A nonprofit publication of the Kentucky Center for Public Service Journalism

UK College of Communication and Information utilizes clear face masks to create normalcy

By Meg Mills
University of Kentucky

Thanks to an innovative teaching idea from University of Kentucky faculty in the College of Communication and Information, students were able to experience a sense of normalcy in their public speaking and writing courses — with the help of clear face masks.

One of these faculty members is senior faculty lecturer Allyson DeVito, who turned her CIS 112 final presentation into a TED-like-talk utilizing the clear face masks.
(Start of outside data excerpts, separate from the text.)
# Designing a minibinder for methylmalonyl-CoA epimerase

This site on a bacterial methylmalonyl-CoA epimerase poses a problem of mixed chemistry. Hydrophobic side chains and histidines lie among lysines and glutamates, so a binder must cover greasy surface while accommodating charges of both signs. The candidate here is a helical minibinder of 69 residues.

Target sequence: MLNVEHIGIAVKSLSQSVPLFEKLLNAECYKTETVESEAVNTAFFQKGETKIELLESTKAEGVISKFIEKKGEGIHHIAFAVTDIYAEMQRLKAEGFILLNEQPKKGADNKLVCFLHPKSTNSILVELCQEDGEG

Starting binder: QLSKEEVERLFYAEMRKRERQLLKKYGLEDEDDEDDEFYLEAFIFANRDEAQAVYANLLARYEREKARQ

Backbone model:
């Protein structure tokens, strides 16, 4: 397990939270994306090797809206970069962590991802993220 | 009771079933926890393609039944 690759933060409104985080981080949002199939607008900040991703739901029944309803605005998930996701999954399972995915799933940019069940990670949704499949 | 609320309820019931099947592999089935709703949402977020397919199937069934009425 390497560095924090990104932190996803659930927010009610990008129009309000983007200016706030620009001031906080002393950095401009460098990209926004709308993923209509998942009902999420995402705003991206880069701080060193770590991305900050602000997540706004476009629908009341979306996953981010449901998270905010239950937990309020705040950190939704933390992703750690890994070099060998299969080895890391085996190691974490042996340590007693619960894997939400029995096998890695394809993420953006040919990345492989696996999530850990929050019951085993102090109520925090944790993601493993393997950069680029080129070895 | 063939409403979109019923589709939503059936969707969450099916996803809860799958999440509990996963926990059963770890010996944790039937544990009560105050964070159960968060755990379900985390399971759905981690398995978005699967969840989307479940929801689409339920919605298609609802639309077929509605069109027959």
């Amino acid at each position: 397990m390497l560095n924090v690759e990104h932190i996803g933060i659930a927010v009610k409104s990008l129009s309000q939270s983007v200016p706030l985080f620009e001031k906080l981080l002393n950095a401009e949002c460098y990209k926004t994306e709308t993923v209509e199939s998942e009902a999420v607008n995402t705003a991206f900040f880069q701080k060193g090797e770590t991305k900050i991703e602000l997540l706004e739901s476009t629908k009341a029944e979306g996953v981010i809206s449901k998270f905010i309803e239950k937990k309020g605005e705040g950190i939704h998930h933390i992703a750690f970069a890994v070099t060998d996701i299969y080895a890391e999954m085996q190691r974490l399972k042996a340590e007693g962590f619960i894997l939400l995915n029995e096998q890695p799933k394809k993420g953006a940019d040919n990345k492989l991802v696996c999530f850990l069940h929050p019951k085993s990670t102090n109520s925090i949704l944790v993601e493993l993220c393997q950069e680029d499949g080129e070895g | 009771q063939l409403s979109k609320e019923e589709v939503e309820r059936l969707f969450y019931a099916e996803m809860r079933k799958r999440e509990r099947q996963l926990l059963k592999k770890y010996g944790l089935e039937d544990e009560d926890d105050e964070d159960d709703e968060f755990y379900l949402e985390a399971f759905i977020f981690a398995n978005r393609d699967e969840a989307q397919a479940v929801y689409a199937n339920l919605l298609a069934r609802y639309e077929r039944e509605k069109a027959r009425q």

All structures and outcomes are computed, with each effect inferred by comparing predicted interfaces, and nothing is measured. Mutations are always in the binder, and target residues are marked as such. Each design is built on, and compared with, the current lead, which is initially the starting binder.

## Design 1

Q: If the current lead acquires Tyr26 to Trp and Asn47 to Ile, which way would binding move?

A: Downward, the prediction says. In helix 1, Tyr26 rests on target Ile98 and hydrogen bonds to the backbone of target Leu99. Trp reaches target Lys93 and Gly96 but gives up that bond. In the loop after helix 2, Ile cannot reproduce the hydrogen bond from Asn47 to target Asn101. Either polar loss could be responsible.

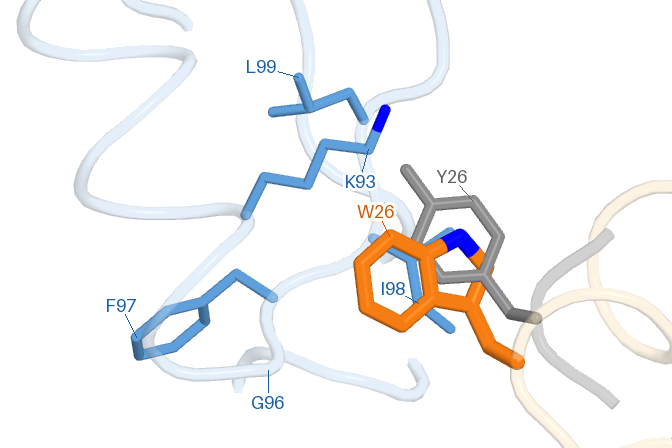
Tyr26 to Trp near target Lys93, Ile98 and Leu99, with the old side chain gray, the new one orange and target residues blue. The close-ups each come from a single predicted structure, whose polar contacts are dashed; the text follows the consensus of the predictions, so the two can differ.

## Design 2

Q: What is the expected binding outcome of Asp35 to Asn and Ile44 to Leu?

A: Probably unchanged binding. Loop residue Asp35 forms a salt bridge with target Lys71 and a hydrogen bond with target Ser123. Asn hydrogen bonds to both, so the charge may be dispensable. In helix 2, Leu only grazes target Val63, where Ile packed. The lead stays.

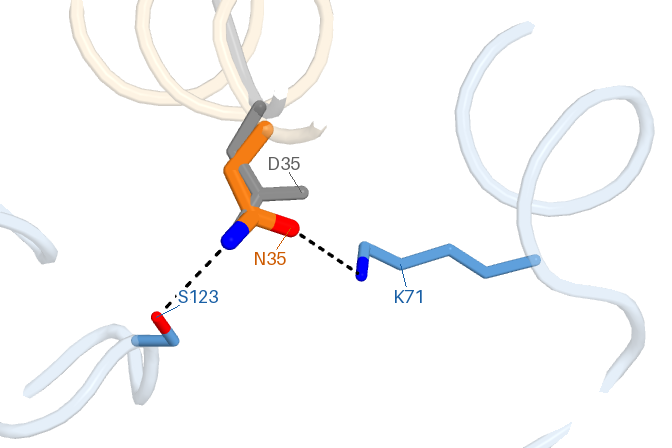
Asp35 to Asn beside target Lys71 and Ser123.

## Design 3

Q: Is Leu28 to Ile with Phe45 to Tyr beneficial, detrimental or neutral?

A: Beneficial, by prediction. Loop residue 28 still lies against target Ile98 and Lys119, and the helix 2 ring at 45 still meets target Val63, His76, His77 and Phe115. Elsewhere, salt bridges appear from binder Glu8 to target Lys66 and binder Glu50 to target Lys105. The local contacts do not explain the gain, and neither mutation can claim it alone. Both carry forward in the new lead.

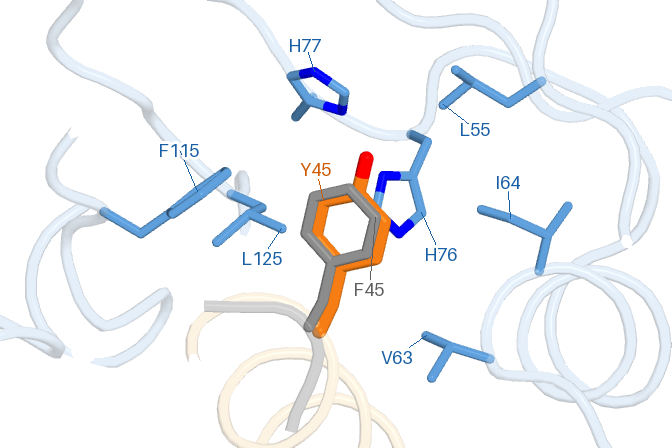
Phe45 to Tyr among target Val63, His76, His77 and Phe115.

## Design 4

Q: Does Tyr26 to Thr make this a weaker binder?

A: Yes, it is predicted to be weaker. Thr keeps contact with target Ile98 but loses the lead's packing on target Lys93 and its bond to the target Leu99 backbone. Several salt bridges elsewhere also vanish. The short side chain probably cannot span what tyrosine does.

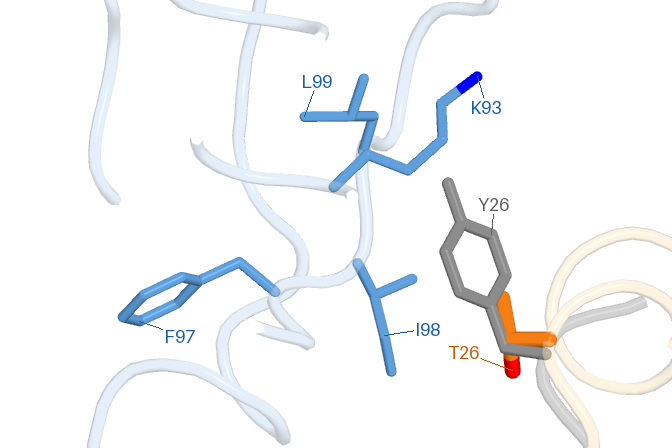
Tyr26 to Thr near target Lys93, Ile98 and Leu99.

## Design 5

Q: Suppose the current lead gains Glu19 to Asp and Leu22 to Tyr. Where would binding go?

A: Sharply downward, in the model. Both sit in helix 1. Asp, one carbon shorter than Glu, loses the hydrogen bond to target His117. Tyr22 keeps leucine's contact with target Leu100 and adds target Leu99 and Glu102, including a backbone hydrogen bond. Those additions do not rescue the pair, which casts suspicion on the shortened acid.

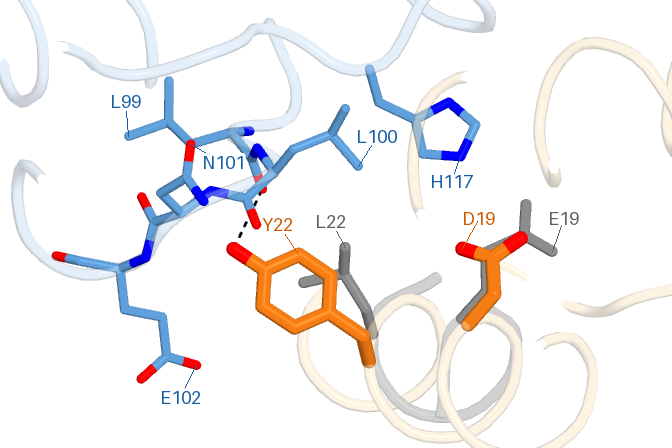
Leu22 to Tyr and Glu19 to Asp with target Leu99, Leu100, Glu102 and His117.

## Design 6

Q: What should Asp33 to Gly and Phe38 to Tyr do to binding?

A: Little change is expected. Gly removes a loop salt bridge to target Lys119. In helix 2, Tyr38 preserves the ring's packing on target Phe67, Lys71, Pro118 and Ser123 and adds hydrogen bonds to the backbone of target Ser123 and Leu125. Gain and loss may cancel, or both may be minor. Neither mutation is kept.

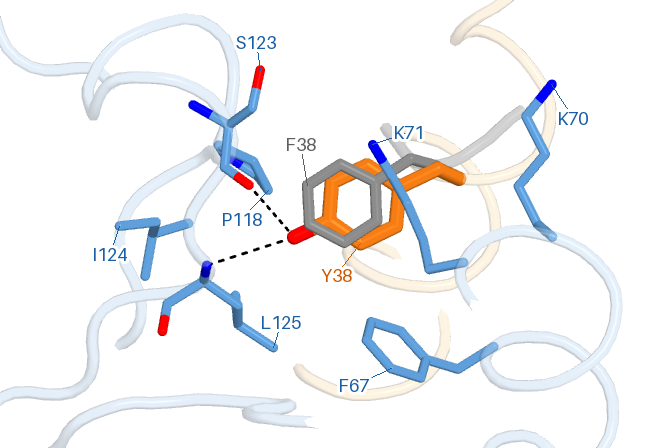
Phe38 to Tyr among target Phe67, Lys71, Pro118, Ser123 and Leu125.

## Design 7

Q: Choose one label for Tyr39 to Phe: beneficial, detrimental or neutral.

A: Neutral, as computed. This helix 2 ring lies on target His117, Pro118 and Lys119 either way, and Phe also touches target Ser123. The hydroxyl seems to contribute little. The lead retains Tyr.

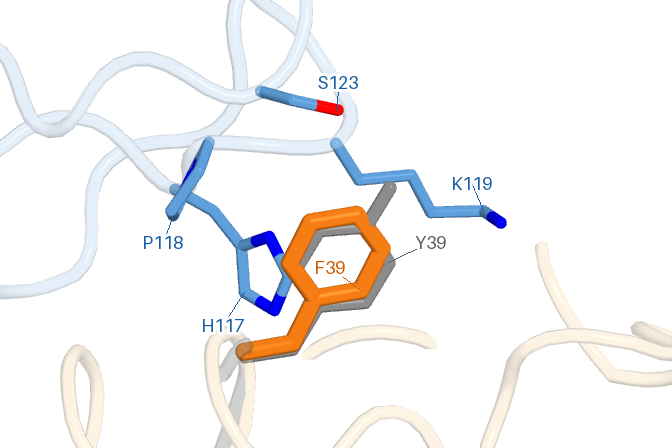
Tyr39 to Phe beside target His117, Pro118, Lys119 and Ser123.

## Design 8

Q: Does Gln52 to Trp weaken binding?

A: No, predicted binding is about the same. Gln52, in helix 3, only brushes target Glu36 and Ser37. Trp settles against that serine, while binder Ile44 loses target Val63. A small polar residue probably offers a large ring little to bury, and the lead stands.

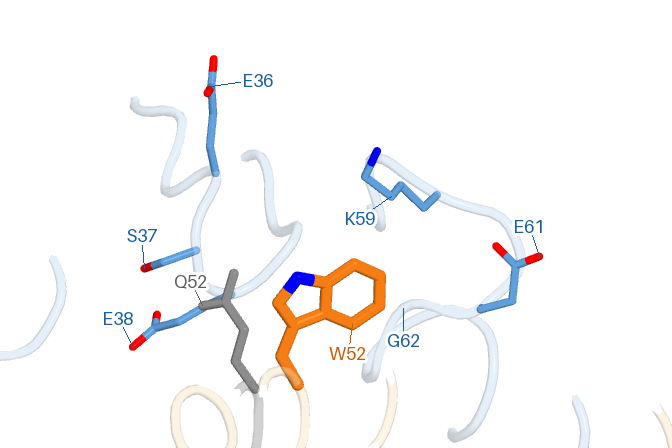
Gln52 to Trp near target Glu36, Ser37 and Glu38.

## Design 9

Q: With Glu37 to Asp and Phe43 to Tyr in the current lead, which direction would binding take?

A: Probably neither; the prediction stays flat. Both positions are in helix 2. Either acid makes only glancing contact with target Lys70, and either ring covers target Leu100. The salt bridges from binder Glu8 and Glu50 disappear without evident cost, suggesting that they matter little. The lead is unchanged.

Students had the option to deliver their six to eight minute speeches on a subject they are passionate about via Zoom, or in-person using a clear face mask.

A UK student presenting in a clear face mask during the fall semester. (Photo by Mark Cornelison)

The masks were purchased by the CI dean’s office, and were given to the students ahead of their presentations so they could practice speaking while wearing them.

“Whether the students chose to deliver their presentations via Zoom or in person, it was great practice for them,” DeVito said. “Most job interviews are happening in virtual settings, so this assignment gave them the opportunity to think about how they would conduct themselves virtually — decide what to wear, how they would keep eye contact, etc.”

About 40 students in multiple sections of CIS 112 chose to deliver their talks in person.

Brennen Mullins was one of those students. “The chance to give my TED Talk in-person, using the clear masks, gave me more incentive to practice and prepare my speech. During a semester where many classes were online, it was refreshing to build anticipation for an important, in-person, and relevant talk. I feel like I am better prepared to speak in the future, after we move on from this virus, because of my choice to use a clear mask.”

The clear masks allowed students to show facial expressions to their audience as well as move around the room — both important aspects of public speaking.

“It was obviously not safe for students to remove their masks, so we did the best we could to give the students the experience of delivering speeches to an audience,” DeVito said. “I believe this adaptation provided a sense of normalcy for the students, as well as for myself. Even with the masks, I didn’t feel my class was drastically different compared to last fall.”

Looking forward to the spring semester, DeVito hopes to use a similar teaching style and hopes more students will choose to deliver the speech using the clear masks.